Our faith tells us that because we are created in the image of God, who is Love, our identity and our vocation is to love.  As Pope Benedict said, “To love is the very key to our entire existence.”  Saturday was the feast day of Saint Therese of Lisieux and she wrote about this very thing this vocation to love.   She once said, “I knew that the Church had a heart and that such a heart appeared to be aflame with love.  I knew that one love drove all the members of the Church to action…I saw and realized that love sets off the bounds of all vocations, that love is everything, that this same love embraced every time and every place.  In one word, that love is everlasting.”

There is a story from St. Thérèse’s diary in which she prayed for a notorious murderer.  On July 13, 1887 a notorious murderer by the name of Henri Pranzini was sentenced to death for the murder of three women.  It was a robbery that had gone terribly wrong.  It was in all the newspapers across the whole country of France. It was all they talked about that summer, even the young St. Thérèse still living a sheltered life at home, had heard about it.  Thérèse, a very sensitive soul, feared that Pranzini would be lost for all eternity. To avert that “irreparable calamity” she decided to employ “all the spiritual means” she could. And so she began to offer the “infinite merits of Our Savior and the treasures of the Holy Church” for his salvation.  She prayed for Pranzini’s conversion.

The newspapers reported that at 4:30 a.m. on Aug. 31, 1887, the door to Pranzini’s cell was opened and inside there were two prison guards and a chaplain. At this, it is said the prisoner turned pale. Pranzini’s step became noticeably less firm as he made his way to the prison gates. These gates opened to reveal a public square, and at its center a scaffold.

In her diary St. Thérèse wrote, “My God, I am quite sure that Thou wilt pardon this unhappy Pranzini. I should still think so if he did not confess his sins or give any sign of sorrow, because I have such confidence in Thy unbounded Mercy; but this is my first sinner, and therefore I beg for just one sign of repentance to reassure me.”  She wanted a sign that Pranzini had repented of his sins.

Again the newspapers wrote, Declining assistance, and feigning bravado, Pranzini started to walk forward to the executioner.  At the foot of the scaffold, however, he began to totter. Turning to the chaplain, Pranzini asked for the crucifix, which he took and kissed. He mounted the scaffold but then broke down. After a pathetic struggle, he was strapped down upon the apparatus. At two minutes past five, the blade of the guillotine was loosed, at first descending slowly, its pace soon quickening.

In her diary St. Thérèse wrote, “The day after his execution I hastily opened the paper… and what did I see? Tears betrayed my emotion; I was obliged to run out of the room.
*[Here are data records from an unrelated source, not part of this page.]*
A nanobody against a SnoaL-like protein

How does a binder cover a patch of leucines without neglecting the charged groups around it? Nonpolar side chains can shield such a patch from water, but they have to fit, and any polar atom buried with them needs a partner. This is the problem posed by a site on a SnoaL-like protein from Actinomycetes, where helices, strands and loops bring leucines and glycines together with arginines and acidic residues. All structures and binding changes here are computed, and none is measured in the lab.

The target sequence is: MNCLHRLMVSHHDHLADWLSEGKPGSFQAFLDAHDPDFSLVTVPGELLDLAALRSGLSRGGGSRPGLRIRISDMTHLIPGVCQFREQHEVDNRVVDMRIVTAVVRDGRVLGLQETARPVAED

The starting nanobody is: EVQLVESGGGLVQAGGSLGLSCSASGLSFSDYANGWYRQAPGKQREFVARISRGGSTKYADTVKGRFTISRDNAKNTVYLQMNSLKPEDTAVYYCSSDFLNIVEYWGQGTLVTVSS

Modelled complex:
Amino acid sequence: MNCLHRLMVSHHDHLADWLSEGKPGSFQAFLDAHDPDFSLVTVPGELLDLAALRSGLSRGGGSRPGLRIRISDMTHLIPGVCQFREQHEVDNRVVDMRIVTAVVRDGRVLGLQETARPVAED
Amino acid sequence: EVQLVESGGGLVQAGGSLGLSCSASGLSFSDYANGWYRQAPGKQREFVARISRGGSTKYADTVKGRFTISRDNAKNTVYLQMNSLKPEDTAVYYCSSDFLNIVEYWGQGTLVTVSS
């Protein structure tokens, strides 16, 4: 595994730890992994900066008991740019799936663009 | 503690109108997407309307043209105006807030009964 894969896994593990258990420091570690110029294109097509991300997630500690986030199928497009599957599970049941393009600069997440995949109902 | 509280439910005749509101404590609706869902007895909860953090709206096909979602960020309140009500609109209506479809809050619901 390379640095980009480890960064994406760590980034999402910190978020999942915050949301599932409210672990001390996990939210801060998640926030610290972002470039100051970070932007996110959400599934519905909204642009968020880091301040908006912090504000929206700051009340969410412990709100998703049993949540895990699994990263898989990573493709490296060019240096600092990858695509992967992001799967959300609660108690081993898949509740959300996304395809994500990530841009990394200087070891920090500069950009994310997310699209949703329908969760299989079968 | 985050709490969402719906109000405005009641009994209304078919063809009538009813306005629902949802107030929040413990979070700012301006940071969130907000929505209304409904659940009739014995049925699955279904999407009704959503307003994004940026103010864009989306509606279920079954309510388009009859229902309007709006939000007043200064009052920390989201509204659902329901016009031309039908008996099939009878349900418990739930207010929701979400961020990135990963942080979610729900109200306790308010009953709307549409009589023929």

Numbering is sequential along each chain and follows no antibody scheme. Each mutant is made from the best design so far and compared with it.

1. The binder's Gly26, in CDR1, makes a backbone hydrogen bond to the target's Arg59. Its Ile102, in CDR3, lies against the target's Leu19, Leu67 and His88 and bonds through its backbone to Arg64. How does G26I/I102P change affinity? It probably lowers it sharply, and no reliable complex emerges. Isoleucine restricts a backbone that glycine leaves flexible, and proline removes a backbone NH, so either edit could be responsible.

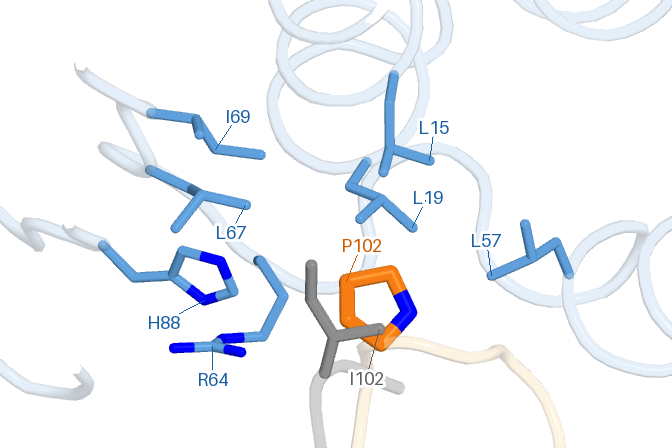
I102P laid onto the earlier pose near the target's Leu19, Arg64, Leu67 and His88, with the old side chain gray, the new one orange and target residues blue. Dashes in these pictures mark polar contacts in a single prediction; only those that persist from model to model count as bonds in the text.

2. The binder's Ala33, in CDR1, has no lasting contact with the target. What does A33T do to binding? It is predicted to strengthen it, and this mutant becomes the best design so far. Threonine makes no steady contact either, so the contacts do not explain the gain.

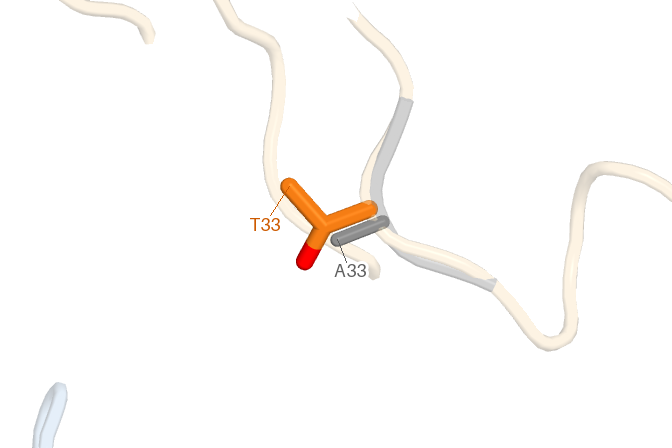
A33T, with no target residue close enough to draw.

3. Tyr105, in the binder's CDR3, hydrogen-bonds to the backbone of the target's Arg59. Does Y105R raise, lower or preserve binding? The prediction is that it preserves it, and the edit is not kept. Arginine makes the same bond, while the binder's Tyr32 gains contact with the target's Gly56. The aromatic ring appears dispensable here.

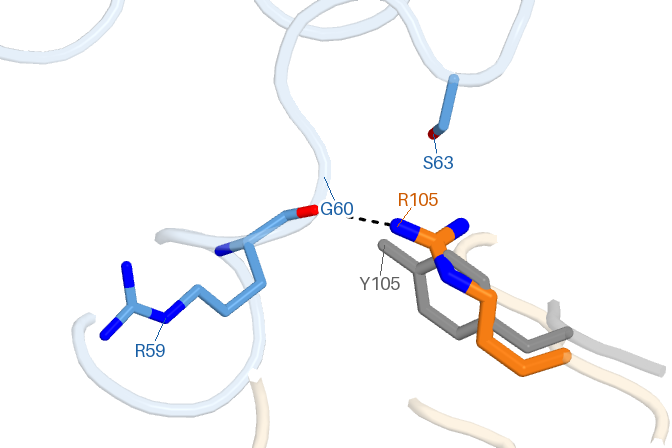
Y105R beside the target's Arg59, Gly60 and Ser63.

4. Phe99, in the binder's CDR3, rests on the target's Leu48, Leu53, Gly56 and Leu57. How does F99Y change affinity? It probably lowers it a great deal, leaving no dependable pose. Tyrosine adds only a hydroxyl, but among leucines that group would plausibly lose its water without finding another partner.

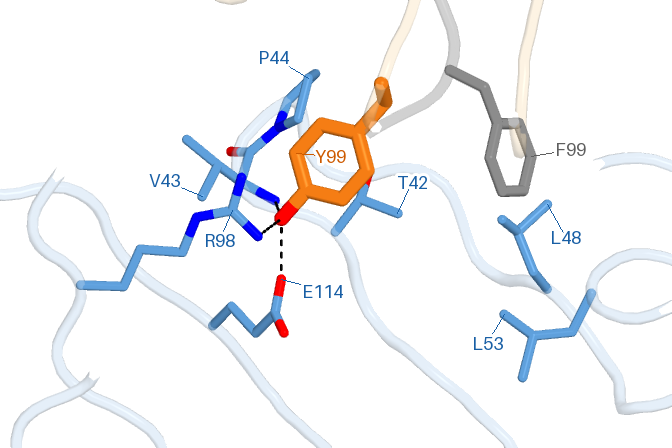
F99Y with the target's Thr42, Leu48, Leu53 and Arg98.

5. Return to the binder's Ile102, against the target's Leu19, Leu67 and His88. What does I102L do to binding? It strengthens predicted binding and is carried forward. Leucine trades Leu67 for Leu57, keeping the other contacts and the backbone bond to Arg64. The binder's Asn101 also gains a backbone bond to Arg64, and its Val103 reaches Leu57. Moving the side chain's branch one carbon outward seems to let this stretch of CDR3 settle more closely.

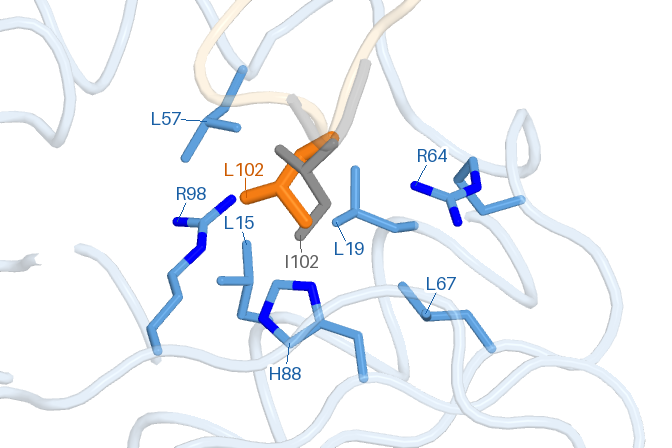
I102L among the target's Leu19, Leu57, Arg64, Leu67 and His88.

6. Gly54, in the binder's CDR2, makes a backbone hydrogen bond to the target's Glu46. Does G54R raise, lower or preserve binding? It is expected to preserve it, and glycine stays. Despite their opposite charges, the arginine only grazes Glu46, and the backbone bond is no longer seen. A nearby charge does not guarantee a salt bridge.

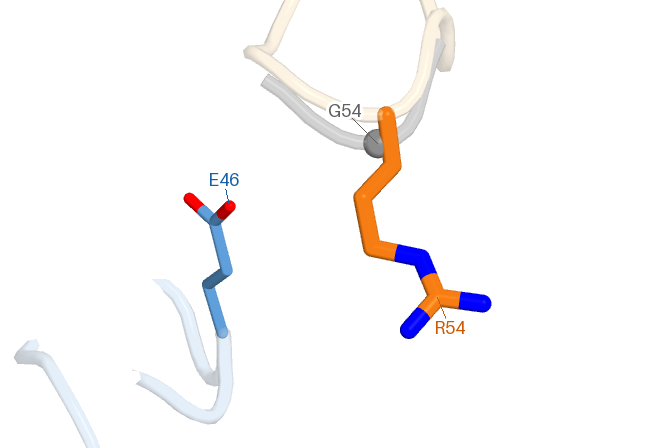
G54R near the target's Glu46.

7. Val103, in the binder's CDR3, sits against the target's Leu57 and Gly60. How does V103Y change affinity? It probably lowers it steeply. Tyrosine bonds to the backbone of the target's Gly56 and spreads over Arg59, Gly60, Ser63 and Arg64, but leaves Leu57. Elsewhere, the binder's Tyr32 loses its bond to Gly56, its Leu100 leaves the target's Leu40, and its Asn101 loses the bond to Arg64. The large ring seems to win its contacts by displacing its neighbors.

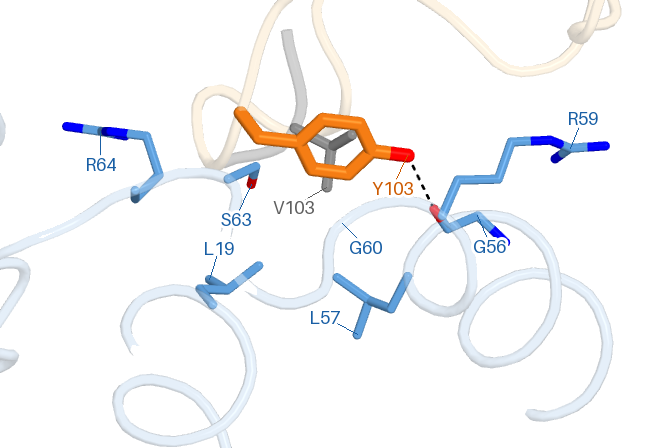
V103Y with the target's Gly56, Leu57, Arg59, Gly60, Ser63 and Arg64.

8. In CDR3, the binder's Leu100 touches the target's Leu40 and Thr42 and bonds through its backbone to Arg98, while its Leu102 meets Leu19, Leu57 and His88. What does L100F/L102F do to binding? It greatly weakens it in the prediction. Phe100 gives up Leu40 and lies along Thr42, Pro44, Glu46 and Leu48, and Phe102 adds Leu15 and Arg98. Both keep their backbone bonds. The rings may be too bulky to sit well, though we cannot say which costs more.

Pranzini had mounted the scaffold without confessing or receiving absolution, but … turned round, seized the crucifix which the priest was offering to him, and kissed Our Lord’s Sacred Wounds three times … I had obtained the sign I asked for, and to me it was especially sweet. Was it not when I saw the Precious Blood flowing from the Wounds of Jesus that the thirst for souls first took possession of me?

“My prayer was granted to the letter.”  Pranzini had repented.

St. Thérèse’s motto was a phrase she had borrowed from St. John of the Cross, “Love is repaid by love alone.”

The next time we’re frustrated or despairing over the many evils in our world and like the prophet Habakkuk we’re tempted to think or to ask ourselves, “What’s God waiting for?”  The answer may be that He’s giving us the time, waiting for us to act and to deepen and to broaden our own vocation to love.